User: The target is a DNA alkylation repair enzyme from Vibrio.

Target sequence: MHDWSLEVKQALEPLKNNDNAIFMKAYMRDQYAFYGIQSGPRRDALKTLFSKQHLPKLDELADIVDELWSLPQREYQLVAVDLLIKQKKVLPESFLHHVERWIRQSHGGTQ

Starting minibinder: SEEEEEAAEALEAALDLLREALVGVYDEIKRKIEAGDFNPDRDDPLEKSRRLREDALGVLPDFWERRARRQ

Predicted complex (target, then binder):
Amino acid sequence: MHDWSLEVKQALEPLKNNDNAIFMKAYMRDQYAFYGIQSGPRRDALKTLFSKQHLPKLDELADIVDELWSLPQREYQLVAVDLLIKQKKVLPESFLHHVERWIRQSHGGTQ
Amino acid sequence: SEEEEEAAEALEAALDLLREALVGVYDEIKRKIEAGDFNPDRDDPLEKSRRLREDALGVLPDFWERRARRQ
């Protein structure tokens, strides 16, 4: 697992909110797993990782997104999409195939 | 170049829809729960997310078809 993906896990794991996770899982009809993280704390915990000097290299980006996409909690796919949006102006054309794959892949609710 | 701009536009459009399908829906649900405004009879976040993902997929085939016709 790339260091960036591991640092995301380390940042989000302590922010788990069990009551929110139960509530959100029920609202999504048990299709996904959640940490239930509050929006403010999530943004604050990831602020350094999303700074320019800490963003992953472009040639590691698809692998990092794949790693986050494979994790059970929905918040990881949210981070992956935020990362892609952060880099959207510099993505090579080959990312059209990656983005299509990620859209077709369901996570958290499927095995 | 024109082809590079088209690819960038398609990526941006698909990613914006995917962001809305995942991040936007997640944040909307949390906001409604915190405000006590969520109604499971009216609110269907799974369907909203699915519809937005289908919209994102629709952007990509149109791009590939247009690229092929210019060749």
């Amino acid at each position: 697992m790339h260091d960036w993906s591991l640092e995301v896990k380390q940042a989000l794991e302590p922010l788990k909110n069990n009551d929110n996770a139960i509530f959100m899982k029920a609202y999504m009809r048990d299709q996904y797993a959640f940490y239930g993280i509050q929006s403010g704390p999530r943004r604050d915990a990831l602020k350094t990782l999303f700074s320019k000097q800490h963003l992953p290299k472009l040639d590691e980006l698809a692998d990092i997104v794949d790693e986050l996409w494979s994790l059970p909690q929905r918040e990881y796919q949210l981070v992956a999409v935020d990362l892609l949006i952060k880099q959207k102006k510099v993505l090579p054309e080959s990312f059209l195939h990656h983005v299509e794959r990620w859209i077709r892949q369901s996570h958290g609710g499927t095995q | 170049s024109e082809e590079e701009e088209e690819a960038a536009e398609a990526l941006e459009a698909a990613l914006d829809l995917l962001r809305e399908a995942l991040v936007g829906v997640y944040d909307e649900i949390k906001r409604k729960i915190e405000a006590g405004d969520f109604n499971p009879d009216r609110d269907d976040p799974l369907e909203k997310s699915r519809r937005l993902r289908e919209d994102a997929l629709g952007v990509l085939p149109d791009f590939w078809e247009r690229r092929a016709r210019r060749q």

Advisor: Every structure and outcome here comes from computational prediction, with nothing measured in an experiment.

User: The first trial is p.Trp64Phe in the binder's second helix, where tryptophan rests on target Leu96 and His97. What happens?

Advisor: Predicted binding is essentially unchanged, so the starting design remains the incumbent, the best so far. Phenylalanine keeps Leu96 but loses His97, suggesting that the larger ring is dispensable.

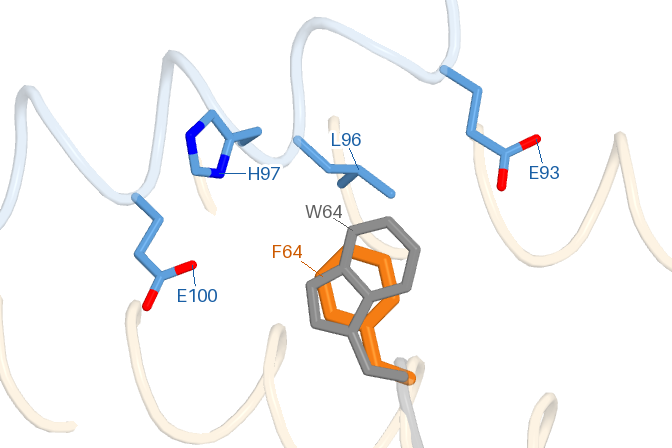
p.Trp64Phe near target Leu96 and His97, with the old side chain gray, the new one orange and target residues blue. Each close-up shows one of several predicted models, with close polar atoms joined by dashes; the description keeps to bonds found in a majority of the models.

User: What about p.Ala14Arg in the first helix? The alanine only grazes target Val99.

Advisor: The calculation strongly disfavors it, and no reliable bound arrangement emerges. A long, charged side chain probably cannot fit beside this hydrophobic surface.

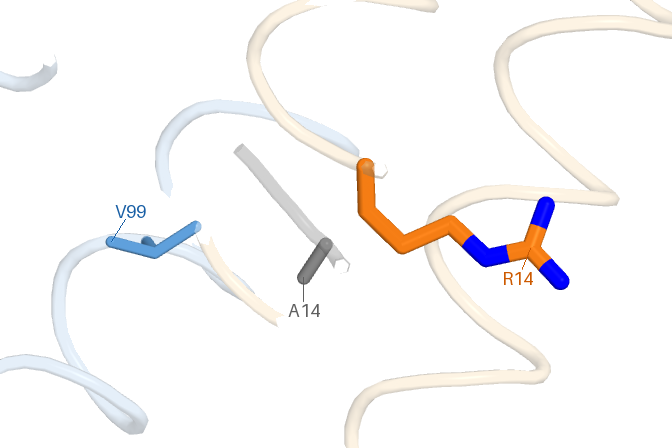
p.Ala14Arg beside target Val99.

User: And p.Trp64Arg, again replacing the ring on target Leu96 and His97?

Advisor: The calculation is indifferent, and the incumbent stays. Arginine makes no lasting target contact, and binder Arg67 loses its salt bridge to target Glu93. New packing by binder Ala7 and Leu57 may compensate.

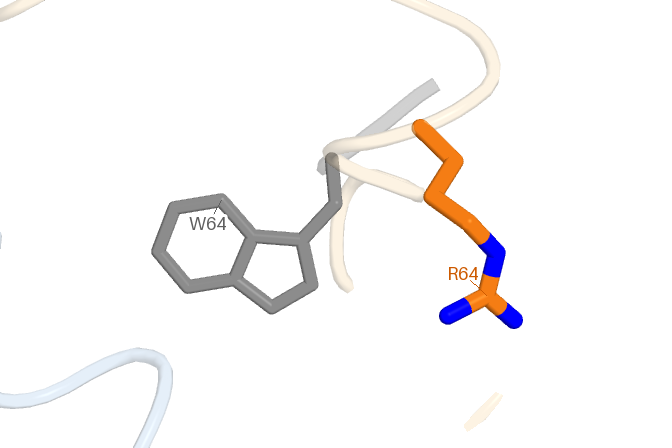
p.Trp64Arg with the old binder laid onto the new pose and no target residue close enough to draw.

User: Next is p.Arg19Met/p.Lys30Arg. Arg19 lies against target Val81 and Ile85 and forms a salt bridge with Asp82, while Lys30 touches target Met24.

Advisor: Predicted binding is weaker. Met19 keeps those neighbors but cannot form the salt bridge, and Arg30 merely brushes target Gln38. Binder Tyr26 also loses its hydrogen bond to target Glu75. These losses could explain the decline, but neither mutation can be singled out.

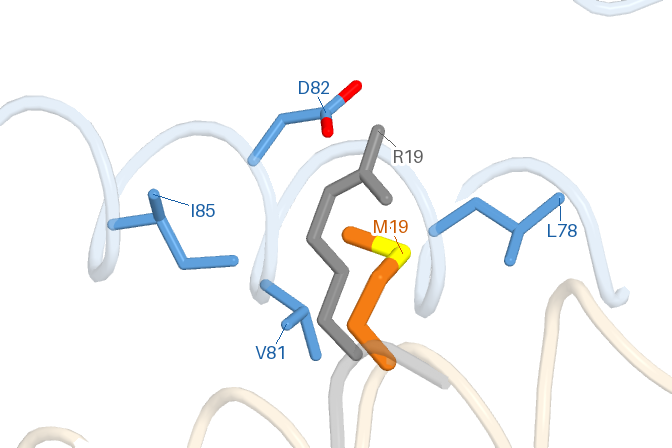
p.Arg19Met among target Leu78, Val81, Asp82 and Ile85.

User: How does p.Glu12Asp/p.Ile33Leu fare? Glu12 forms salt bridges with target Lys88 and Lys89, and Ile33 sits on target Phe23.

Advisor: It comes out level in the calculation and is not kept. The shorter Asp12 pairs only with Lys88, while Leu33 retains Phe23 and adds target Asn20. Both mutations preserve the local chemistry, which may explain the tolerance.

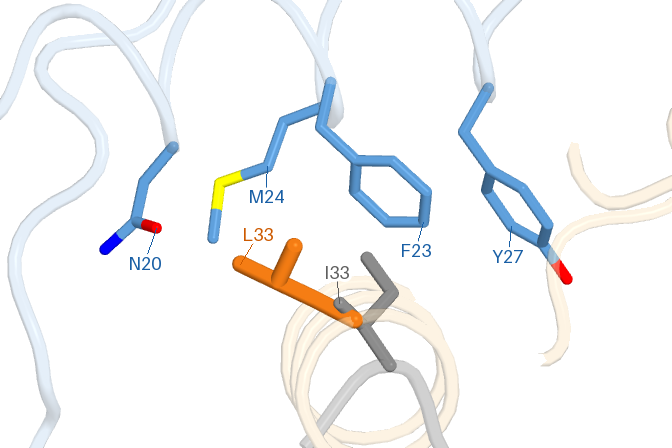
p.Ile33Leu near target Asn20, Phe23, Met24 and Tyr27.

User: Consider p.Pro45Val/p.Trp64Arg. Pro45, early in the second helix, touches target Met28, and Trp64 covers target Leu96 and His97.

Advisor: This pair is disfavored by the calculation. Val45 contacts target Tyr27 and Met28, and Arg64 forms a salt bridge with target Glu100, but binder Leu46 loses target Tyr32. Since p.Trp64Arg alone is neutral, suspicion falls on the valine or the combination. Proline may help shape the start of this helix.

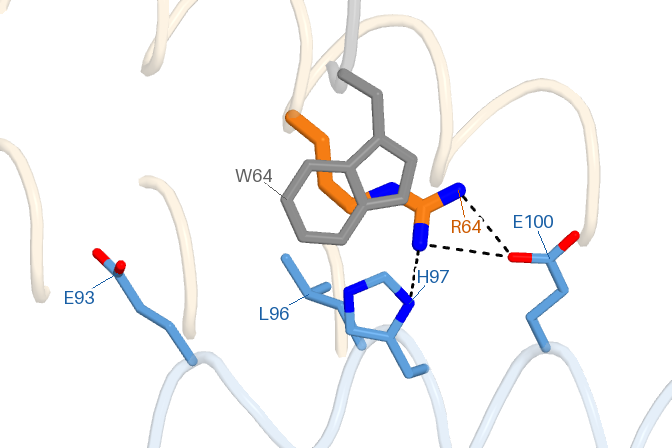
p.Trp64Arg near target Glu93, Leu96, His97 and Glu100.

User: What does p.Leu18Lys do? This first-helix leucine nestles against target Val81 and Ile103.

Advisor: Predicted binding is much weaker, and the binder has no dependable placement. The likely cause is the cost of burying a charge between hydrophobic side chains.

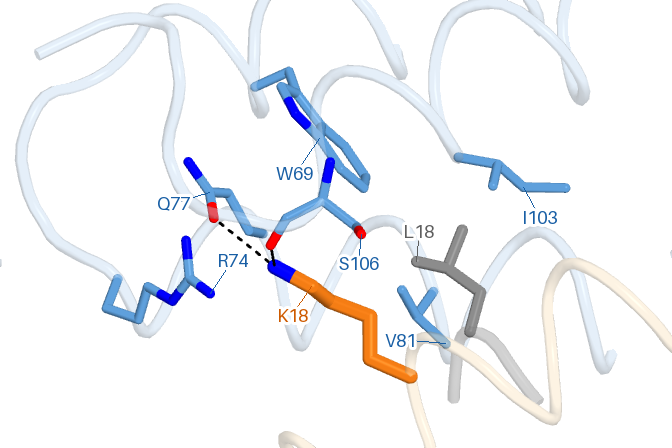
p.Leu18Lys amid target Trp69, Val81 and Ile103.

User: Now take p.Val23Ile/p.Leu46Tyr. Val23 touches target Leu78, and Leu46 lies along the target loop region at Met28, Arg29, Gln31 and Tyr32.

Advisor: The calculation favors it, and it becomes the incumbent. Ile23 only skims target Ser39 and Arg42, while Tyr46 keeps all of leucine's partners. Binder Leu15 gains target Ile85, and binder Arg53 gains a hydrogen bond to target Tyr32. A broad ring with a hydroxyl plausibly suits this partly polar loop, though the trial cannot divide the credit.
++++++++
Description of the task —
Would you filter the records and copy out each line containing "hydrogen"?

Answer area —
Advisor: Predicted binding is weaker. Met19 keeps those neighbors but cannot form the salt bridge, and Arg30 merely brushes target Gln38. Binder Tyr26 also loses its hydrogen bond to target Glu75. These losses could explain the decline, but neither mutation can be singled out.
Advisor: The calculation favors it, and it becomes the incumbent. Ile23 only skims target Ser39 and Arg42, while Tyr46 keeps all of leucine's partners. Binder Leu15 gains target Ile85, and binder Arg53 gains a hydrogen bond to target Tyr32. A broad ring with a hydroxyl plausibly suits this partly polar loop, though the trial cannot divide the credit.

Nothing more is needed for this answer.